§ EXERCISE OBJECTIVE:
Write out all records as given; omit images.

§ RECORDS PROVIDED:
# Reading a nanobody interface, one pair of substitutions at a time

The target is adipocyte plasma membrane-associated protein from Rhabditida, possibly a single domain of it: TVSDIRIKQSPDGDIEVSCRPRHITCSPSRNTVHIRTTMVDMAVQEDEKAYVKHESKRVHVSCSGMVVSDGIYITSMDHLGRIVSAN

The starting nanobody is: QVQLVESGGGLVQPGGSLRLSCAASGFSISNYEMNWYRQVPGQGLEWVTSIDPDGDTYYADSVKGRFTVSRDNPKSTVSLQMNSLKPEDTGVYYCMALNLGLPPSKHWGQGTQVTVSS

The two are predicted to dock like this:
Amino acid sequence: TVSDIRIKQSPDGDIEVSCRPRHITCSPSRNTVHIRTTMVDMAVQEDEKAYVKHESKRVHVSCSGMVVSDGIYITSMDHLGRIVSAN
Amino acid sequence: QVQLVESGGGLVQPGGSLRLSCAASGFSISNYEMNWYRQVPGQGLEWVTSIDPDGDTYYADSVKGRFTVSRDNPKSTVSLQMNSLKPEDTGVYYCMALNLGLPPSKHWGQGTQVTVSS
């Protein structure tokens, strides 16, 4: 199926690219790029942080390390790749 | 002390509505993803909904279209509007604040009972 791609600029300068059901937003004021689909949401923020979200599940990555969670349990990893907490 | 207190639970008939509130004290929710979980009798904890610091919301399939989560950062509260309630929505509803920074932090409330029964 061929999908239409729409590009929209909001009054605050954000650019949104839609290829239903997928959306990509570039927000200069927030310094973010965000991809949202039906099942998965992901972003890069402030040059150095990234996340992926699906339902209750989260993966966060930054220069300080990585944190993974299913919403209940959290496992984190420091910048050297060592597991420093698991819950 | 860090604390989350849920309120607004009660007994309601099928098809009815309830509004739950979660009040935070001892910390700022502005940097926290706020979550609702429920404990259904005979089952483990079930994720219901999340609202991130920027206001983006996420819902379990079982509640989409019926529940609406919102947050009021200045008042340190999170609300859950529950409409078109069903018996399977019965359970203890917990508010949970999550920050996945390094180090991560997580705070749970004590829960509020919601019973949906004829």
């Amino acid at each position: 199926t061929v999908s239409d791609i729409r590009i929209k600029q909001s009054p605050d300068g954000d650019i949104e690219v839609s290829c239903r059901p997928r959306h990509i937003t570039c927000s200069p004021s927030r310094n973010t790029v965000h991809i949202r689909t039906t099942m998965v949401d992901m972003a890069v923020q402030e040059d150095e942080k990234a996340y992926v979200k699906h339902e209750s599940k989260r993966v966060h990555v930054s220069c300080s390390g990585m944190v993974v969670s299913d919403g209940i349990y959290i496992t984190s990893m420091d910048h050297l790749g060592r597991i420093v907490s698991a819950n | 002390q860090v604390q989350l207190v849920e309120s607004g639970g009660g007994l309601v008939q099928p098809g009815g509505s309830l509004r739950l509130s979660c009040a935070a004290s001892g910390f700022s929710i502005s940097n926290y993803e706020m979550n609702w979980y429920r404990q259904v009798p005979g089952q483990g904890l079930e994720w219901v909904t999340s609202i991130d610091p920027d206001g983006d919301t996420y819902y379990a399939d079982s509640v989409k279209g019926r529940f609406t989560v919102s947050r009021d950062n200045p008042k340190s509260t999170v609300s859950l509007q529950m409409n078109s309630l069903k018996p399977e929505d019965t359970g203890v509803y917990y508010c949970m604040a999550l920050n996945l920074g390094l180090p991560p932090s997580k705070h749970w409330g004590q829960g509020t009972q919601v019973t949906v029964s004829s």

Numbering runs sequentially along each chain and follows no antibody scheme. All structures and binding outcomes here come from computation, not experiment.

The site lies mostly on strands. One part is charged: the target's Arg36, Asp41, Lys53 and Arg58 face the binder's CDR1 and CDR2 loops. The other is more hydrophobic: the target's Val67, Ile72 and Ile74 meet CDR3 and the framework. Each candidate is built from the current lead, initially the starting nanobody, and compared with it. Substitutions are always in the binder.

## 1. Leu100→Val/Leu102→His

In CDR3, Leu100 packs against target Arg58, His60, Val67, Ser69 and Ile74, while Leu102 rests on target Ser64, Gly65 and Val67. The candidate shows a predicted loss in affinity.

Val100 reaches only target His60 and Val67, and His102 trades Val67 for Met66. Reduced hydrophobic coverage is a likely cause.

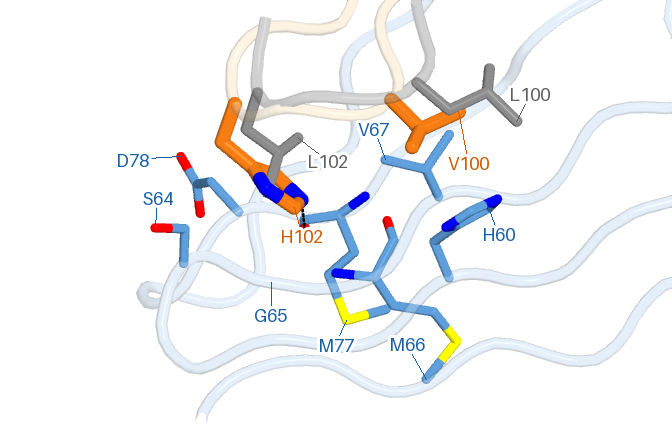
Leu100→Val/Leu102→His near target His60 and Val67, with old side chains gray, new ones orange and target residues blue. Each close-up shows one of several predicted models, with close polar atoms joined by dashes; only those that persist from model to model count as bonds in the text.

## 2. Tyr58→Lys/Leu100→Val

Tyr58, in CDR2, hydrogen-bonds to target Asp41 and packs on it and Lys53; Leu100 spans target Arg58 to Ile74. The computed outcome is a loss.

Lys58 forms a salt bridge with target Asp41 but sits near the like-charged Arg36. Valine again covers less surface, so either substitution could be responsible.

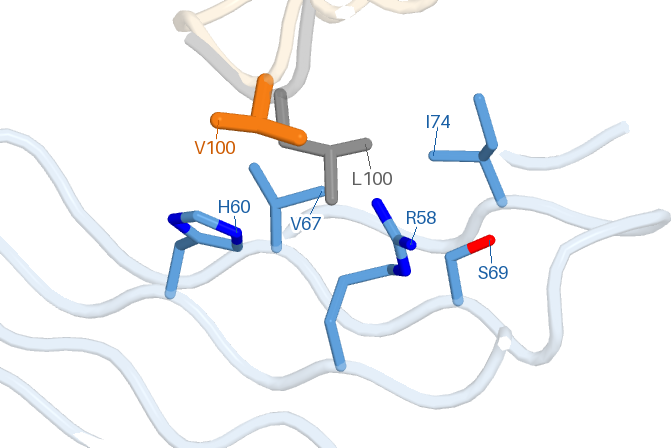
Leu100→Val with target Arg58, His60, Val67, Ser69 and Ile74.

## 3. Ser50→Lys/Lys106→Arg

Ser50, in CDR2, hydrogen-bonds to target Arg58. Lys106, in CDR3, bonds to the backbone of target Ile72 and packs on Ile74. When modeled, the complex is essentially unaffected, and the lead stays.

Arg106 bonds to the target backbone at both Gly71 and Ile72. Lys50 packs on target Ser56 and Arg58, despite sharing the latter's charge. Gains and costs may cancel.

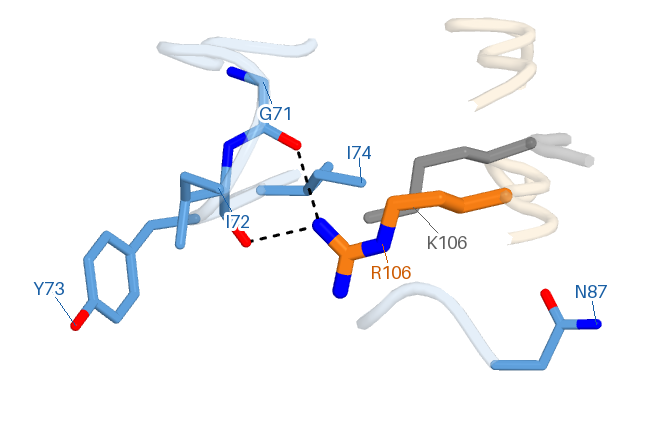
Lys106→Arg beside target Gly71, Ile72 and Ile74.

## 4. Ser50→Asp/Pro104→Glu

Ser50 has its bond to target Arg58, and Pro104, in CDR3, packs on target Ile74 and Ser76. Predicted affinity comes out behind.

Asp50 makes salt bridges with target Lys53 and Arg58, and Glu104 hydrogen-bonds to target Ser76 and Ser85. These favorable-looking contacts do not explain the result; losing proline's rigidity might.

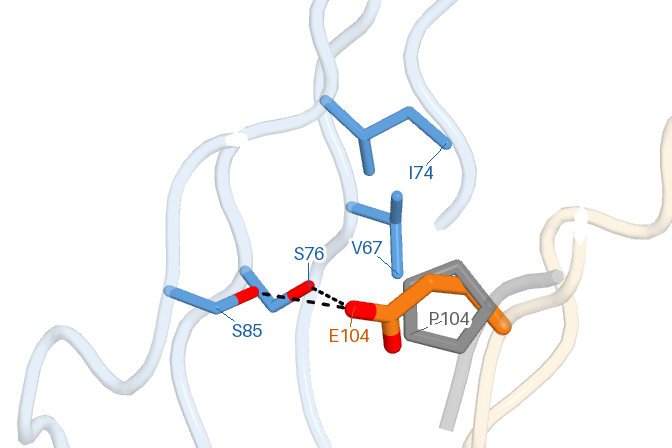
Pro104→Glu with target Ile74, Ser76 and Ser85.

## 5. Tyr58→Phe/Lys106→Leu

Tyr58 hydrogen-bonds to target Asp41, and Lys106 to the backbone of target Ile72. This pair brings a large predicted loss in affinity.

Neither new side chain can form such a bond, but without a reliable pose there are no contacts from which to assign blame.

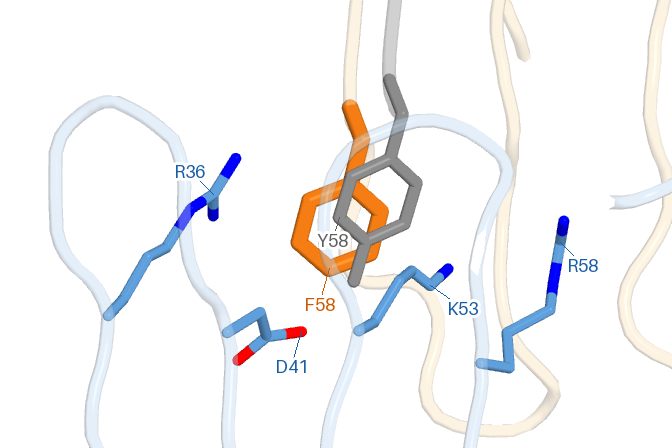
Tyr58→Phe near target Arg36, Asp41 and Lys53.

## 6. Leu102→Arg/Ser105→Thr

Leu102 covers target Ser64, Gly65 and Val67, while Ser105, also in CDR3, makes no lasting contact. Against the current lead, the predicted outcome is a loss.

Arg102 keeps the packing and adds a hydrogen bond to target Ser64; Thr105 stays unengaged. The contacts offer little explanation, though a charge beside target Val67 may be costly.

§ YOUR RESPONSE:
# Reading a nanobody interface, one pair of substitutions at a time

The target is adipocyte plasma membrane-associated protein from Rhabditida, possibly a single domain of it: TVSDIRIKQSPDGDIEVSCRPRHITCSPSRNTVHIRTTMVDMAVQEDEKAYVKHESKRVHVSCSGMVVSDGIYITSMDHLGRIVSAN

The starting nanobody is: QVQLVESGGGLVQPGGSLRLSCAASGFSISNYEMNWYRQVPGQGLEWVTSIDPDGDTYYADSVKGRFTVSRDNPKSTVSLQMNSLKPEDTGVYYCMALNLGLPPSKHWGQGTQVTVSS

The two are predicted to dock like this:
Amino acid sequence: TVSDIRIKQSPDGDIEVSCRPRHITCSPSRNTVHIRTTMVDMAVQEDEKAYVKHESKRVHVSCSGMVVSDGIYITSMDHLGRIVSAN
Amino acid sequence: QVQLVESGGGLVQPGGSLRLSCAASGFSISNYEMNWYRQVPGQGLEWVTSIDPDGDTYYADSVKGRFTVSRDNPKSTVSLQMNSLKPEDTGVYYCMALNLGLPPSKHWGQGTQVTVSS
């Protein structure tokens, strides 16, 4: 199926690219790029942080390390790749 | 002390509505993803909904279209509007604040009972 791609600029300068059901937003004021689909949401923020979200599940990555969670349990990893907490 | 207190639970008939509130004290929710979980009798904890610091919301399939989560950062509260309630929505509803920074932090409330029964 061929999908239409729409590009929209909001009054605050954000650019949104839609290829239903997928959306990509570039927000200069927030310094973010965000991809949202039906099942998965992901972003890069402030040059150095990234996340992926699906339902209750989260993966966060930054220069300080990585944190993974299913919403209940959290496992984190420091910048050297060592597991420093698991819950 | 860090604390989350849920309120607004009660007994309601099928098809009815309830509004739950979660009040935070001892910390700022502005940097926290706020979550609702429920404990259904005979089952483990079930994720219901999340609202991130920027206001983006996420819902379990079982509640989409019926529940609406919102947050009021200045008042340190999170609300859950529950409409078109069903018996399977019965359970203890917990508010949970999550920050996945390094180090991560997580705070749970004590829960509020919601019973949906004829």
């Amino acid at each position: 199926t061929v999908s239409d791609i729409r590009i929209k600029q909001s009054p605050d300068g954000d650019i949104e690219v839609s290829c239903r059901p997928r959306h990509i937003t570039c927000s200069p004021s927030r310094n973010t790029v965000h991809i949202r689909t039906t099942m998965v949401d992901m972003a890069v923020q402030e040059d150095e942080k990234a996340y992926v979200k699906h339902e209750s599940k989260r993966v966060h990555v930054s220069c300080s390390g990585m944190v993974v969670s299913d919403g209940i349990y959290i496992t984190s990893m420091d910048h050297l790749g060592r597991i420093v907490s698991a819950n | 002390q860090v604390q989350l207190v849920e309120s607004g639970g009660g007994l309601v008939q099928p098809g009815g509505s309830l509004r739950l509130s979660c009040a935070a004290s001892g910390f700022s929710i502005s940097n926290y993803e706020m979550n609702w979980y429920r404990q259904v009798p005979g089952q483990g904890l079930e994720w219901v909904t999340s609202i991130d610091p920027d206001g983006d919301t996420y819902y379990a399939d079982s509640v989409k279209g019926r529940f609406t989560v919102s947050r009021d950062n200045p008042k340190s509260t999170v609300s859950l509007q529950m409409n078109s309630l069903k018996p399977e929505d019965t359970g203890v509803y917990y508010c949970m604040a999550l920050n996945l920074g390094l180090p991560p932090s997580k705070h749970w409330g004590q829960g509020t009972q919601v019973t949906v029964s004829s």

Numbering runs sequentially along each chain and follows no antibody scheme. All structures and binding outcomes here come from computation, not experiment.

The site lies mostly on strands. One part is charged: the target's Arg36, Asp41, Lys53 and Arg58 face the binder's CDR1 and CDR2 loops. The other is more hydrophobic: the target's Val67, Ile72 and Ile74 meet CDR3 and the framework. Each candidate is built from the current lead, initially the starting nanobody, and compared with it. Substitutions are always in the binder.

## 1. Leu100→Val/Leu102→His

In CDR3, Leu100 packs against target Arg58, His60, Val67, Ser69 and Ile74, while Leu102 rests on target Ser64, Gly65 and Val67. The candidate shows a predicted loss in affinity.

Val100 reaches only target His60 and Val67, and His102 trades Val67 for Met66. Reduced hydrophobic coverage is a likely cause.

Leu100→Val/Leu102→His near target His60 and Val67, with old side chains gray, new ones orange and target residues blue. Each close-up shows one of several predicted models, with close polar atoms joined by dashes; only those that persist from model to model count as bonds in the text.

## 2. Tyr58→Lys/Leu100→Val

Tyr58, in CDR2, hydrogen-bonds to target Asp41 and packs on it and Lys53; Leu100 spans target Arg58 to Ile74. The computed outcome is a loss.

Lys58 forms a salt bridge with target Asp41 but sits near the like-charged Arg36. Valine again covers less surface, so either substitution could be responsible.

Leu100→Val with target Arg58, His60, Val67, Ser69 and Ile74.

## 3. Ser50→Lys/Lys106→Arg

Ser50, in CDR2, hydrogen-bonds to target Arg58. Lys106, in CDR3, bonds to the backbone of target Ile72 and packs on Ile74. When modeled, the complex is essentially unaffected, and the lead stays.

Arg106 bonds to the target backbone at both Gly71 and Ile72. Lys50 packs on target Ser56 and Arg58, despite sharing the latter's charge. Gains and costs may cancel.

Lys106→Arg beside target Gly71, Ile72 and Ile74.

## 4. Ser50→Asp/Pro104→Glu

Ser50 has its bond to target Arg58, and Pro104, in CDR3, packs on target Ile74 and Ser76. Predicted affinity comes out behind.

Asp50 makes salt bridges with target Lys53 and Arg58, and Glu104 hydrogen-bonds to target Ser76 and Ser85. These favorable-looking contacts do not explain the result; losing proline's rigidity might.

Pro104→Glu with target Ile74, Ser76 and Ser85.

## 5. Tyr58→Phe/Lys106→Leu

Tyr58 hydrogen-bonds to target Asp41, and Lys106 to the backbone of target Ile72. This pair brings a large predicted loss in affinity.

Neither new side chain can form such a bond, but without a reliable pose there are no contacts from which to assign blame.

Tyr58→Phe near target Arg36, Asp41 and Lys53.

## 6. Leu102→Arg/Ser105→Thr

Leu102 covers target Ser64, Gly65 and Val67, while Ser105, also in CDR3, makes no lasting contact. Against the current lead, the predicted outcome is a loss.

Arg102 keeps the packing and adds a hydrogen bond to target Ser64; Thr105 stays unengaged. The contacts offer little explanation, though a charge beside target Val67 may be costly.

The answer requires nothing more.